== Records for this exercise ==

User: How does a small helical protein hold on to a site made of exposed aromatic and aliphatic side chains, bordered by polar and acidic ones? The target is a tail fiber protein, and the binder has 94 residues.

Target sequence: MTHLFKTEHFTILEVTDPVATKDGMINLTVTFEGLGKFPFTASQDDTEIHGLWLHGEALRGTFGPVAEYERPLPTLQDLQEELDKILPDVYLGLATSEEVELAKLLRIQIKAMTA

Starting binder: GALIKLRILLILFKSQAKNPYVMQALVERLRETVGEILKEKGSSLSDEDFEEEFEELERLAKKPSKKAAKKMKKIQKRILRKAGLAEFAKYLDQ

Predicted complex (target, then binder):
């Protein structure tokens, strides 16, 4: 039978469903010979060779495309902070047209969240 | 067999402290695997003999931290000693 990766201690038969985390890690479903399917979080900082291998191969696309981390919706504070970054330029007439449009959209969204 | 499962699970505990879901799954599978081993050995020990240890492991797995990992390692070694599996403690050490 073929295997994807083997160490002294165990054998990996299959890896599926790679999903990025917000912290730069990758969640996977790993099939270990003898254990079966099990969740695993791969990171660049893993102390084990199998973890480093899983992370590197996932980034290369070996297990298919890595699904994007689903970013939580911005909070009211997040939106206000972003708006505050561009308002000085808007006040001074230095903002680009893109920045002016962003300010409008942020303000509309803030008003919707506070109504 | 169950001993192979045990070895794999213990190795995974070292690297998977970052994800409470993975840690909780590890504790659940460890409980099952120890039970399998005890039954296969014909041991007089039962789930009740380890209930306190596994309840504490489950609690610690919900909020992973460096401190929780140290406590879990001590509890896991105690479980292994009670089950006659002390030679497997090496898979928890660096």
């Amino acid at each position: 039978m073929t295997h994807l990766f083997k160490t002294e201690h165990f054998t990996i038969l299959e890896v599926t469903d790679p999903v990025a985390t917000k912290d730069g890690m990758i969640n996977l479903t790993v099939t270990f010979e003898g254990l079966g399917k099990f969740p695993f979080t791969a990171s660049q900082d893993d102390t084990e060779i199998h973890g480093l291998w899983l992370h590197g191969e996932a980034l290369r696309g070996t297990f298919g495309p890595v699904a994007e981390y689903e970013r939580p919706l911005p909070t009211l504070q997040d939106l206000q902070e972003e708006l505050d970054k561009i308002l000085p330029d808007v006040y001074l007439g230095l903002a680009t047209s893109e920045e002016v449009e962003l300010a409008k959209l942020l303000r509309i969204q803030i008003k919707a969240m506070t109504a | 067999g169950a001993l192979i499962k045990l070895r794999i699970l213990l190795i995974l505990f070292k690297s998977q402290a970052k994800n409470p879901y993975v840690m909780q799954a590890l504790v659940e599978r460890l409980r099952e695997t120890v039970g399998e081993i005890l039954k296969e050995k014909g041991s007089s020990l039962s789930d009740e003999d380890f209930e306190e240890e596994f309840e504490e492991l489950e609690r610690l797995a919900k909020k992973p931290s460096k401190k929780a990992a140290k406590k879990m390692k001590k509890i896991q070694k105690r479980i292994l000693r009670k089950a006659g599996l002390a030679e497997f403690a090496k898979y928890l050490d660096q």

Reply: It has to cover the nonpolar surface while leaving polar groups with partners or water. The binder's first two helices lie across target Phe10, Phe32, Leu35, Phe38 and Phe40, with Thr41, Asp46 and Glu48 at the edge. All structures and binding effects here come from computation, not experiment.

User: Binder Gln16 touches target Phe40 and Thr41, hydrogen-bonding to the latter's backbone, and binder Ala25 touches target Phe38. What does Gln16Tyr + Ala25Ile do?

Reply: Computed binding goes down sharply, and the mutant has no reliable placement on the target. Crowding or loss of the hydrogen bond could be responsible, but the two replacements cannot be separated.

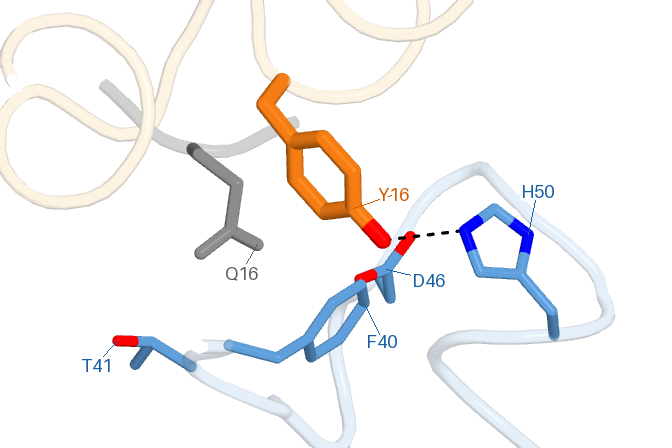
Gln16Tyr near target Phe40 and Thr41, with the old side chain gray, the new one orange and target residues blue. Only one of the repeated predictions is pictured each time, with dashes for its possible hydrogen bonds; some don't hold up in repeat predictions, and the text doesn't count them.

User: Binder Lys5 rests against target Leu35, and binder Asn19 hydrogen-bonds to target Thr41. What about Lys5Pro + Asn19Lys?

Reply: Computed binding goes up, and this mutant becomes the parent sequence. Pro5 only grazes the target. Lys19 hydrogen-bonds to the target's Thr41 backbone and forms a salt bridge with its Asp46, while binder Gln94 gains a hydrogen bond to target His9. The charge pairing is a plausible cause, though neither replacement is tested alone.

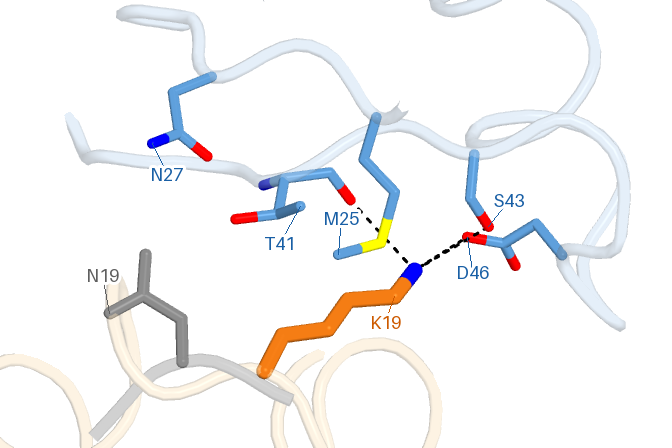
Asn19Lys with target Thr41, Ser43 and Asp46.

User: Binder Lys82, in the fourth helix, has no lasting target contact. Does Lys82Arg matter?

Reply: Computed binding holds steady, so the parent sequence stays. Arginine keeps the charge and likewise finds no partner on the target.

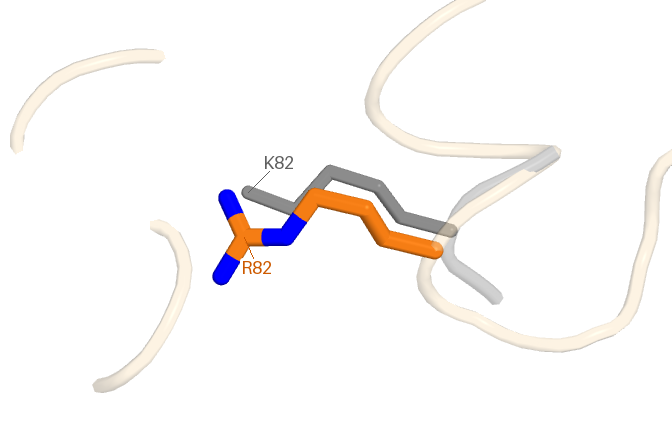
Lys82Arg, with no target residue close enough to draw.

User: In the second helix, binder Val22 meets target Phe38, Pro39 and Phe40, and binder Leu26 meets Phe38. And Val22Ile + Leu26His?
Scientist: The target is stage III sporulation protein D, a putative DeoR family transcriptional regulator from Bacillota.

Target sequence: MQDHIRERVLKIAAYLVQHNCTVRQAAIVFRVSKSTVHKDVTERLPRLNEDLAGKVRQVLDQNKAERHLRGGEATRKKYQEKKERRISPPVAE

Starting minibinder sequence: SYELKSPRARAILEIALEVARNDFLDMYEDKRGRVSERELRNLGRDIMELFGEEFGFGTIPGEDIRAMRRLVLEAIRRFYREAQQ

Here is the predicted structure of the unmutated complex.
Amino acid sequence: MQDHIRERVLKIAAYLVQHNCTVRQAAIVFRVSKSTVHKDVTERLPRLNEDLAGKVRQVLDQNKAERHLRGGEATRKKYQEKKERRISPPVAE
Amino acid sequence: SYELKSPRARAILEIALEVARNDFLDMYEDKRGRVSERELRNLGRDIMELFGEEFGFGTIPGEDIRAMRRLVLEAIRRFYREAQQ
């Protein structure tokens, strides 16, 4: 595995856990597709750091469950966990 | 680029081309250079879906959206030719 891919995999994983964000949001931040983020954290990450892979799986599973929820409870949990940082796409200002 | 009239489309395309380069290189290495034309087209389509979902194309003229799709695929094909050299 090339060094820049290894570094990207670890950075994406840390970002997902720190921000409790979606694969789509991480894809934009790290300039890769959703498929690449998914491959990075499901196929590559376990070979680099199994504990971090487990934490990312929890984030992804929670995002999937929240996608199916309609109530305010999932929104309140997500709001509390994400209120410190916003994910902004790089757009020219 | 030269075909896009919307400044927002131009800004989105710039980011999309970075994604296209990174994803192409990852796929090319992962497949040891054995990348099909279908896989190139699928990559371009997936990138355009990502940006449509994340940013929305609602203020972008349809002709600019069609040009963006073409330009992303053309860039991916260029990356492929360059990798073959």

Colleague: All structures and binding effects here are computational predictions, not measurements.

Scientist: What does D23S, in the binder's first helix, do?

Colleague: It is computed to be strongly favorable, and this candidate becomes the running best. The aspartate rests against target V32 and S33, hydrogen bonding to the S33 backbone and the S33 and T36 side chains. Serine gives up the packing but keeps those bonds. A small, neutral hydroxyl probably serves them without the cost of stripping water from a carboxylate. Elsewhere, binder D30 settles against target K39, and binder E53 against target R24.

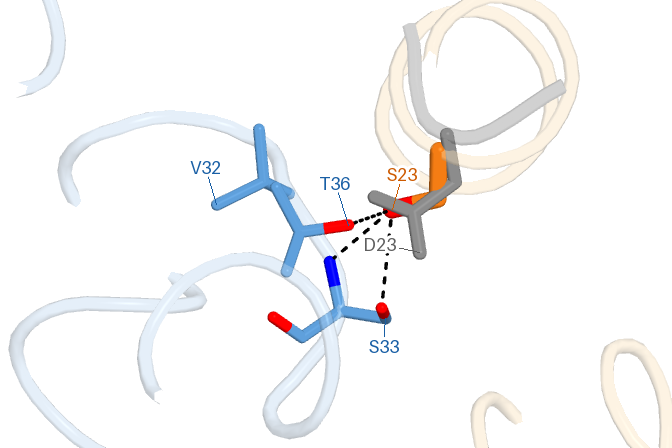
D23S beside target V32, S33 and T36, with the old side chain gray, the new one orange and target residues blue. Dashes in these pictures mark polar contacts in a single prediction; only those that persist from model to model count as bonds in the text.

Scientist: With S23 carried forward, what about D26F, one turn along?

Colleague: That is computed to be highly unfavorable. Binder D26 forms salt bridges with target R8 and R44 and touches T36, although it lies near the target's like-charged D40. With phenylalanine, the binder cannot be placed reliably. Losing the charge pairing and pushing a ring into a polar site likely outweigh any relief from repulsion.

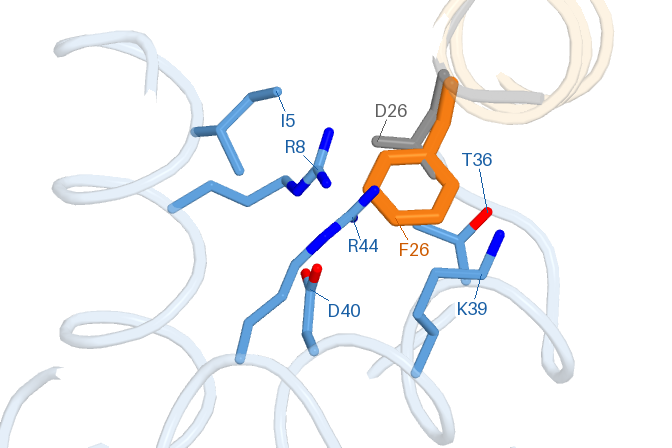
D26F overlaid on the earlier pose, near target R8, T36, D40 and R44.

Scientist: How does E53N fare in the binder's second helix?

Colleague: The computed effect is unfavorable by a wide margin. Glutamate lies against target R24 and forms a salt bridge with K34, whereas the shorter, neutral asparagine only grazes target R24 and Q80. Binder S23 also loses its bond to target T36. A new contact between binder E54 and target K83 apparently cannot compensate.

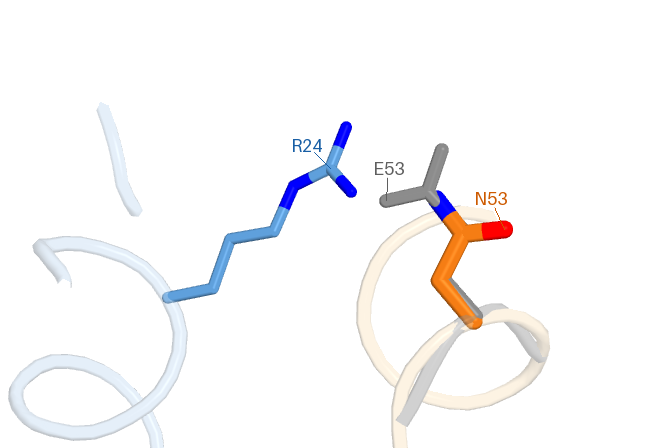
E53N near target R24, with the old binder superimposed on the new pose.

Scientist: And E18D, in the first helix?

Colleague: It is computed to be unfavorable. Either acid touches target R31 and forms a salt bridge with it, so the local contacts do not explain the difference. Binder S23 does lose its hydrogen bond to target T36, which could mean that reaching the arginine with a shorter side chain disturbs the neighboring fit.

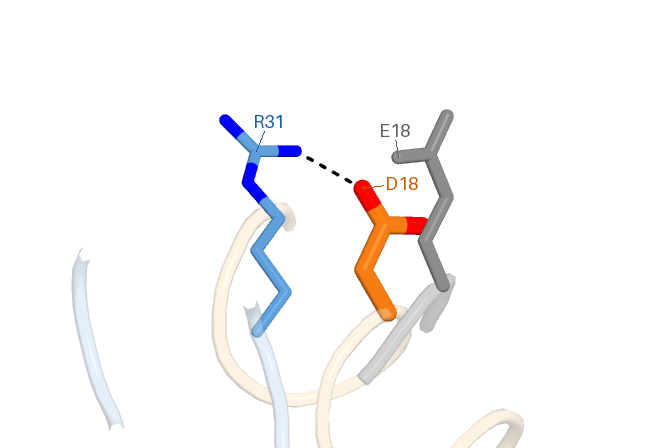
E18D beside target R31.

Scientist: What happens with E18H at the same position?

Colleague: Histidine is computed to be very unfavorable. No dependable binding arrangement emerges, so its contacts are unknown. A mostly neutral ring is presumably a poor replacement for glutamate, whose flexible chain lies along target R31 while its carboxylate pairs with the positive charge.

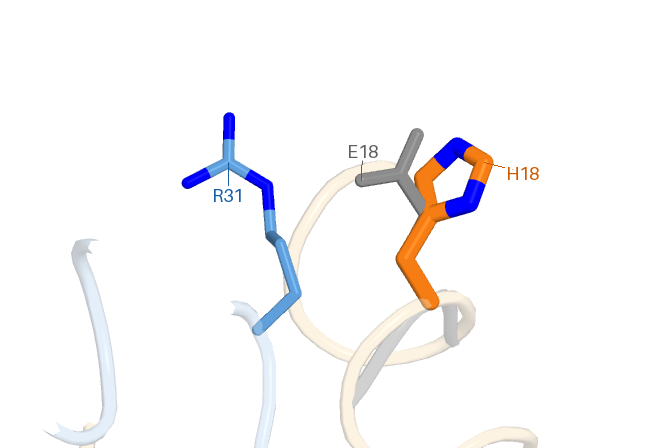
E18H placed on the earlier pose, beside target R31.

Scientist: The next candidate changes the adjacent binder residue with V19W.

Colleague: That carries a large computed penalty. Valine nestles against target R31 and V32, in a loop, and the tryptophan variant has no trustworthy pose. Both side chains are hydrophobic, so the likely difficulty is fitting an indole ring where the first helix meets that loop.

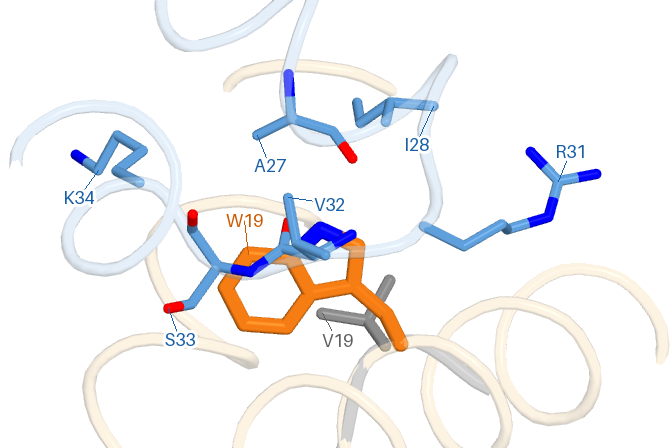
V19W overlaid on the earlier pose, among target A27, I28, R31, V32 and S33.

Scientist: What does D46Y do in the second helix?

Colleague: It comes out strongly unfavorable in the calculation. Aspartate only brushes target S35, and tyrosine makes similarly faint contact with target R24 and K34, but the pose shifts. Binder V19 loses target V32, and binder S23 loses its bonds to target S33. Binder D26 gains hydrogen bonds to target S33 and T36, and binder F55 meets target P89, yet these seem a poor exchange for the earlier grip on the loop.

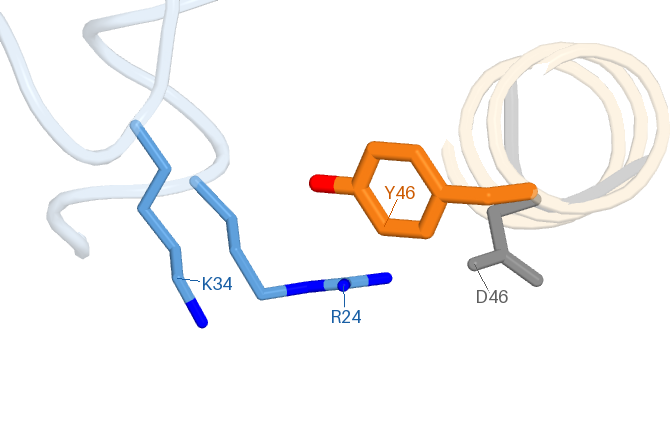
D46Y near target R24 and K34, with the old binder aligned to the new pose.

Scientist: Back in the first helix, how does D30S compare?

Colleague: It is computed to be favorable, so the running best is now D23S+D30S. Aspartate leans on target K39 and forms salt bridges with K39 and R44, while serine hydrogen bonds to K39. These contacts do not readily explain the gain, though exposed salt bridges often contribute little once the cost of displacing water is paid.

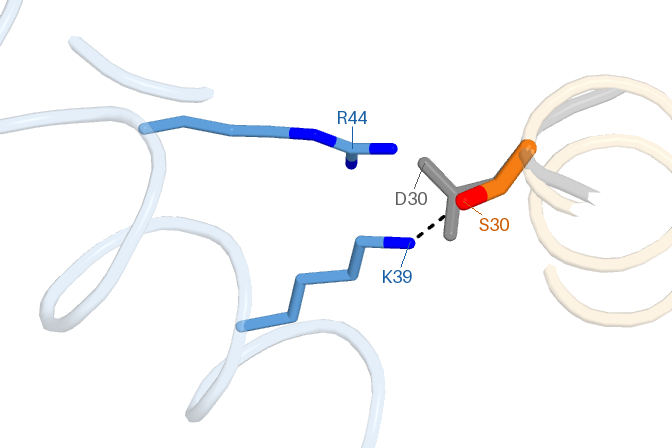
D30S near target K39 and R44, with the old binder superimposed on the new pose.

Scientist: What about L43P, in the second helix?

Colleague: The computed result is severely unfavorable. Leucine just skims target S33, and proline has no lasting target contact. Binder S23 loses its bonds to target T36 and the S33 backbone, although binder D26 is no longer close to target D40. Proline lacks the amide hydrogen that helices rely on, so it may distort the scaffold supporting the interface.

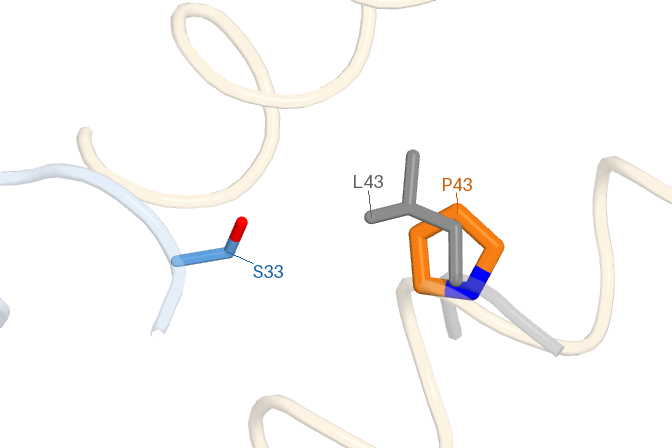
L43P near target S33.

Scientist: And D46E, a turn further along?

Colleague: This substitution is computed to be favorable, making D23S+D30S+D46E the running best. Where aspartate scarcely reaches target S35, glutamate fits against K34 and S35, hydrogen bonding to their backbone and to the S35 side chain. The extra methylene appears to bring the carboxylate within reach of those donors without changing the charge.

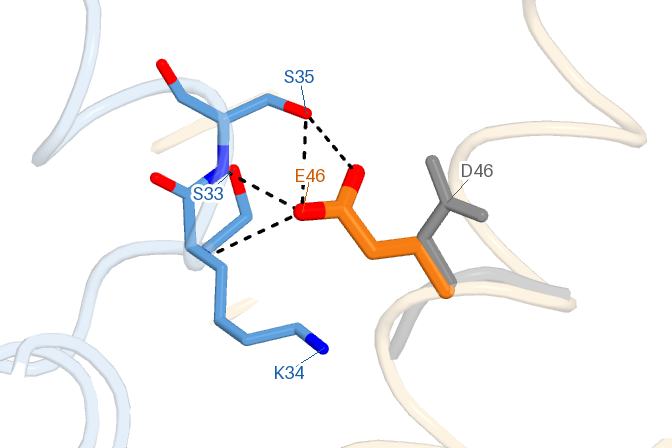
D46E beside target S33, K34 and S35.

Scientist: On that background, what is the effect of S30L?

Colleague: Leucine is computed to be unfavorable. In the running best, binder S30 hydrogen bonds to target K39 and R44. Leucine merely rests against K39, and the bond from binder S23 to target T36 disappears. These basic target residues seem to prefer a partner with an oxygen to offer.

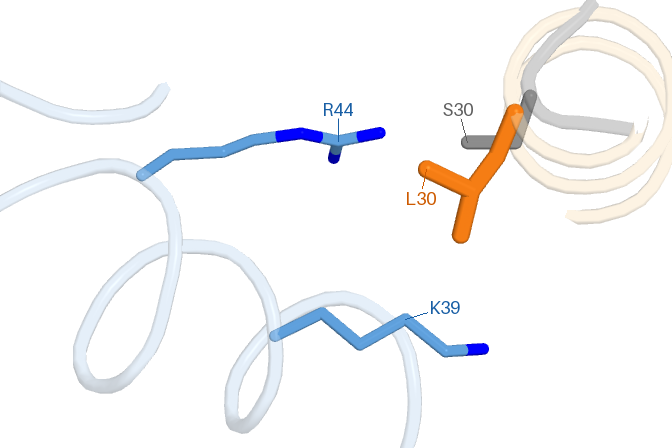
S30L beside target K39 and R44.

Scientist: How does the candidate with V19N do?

== What you should do ==
Lines from the start of the material through the line containing "Predicted complex (target, then" are wanted. Write them out exactly.

== Problem solution ==
User: How does a small helical protein hold on to a site made of exposed aromatic and aliphatic side chains, bordered by polar and acidic ones? The target is a tail fiber protein, and the binder has 94 residues.

Target sequence: MTHLFKTEHFTILEVTDPVATKDGMINLTVTFEGLGKFPFTASQDDTEIHGLWLHGEALRGTFGPVAEYERPLPTLQDLQEELDKILPDVYLGLATSEEVELAKLLRIQIKAMTA

Starting binder: GALIKLRILLILFKSQAKNPYVMQALVERLRETVGEILKEKGSSLSDEDFEEEFEELERLAKKPSKKAAKKMKKIQKRILRKAGLAEFAKYLDQ

Predicted complex (target, then binder):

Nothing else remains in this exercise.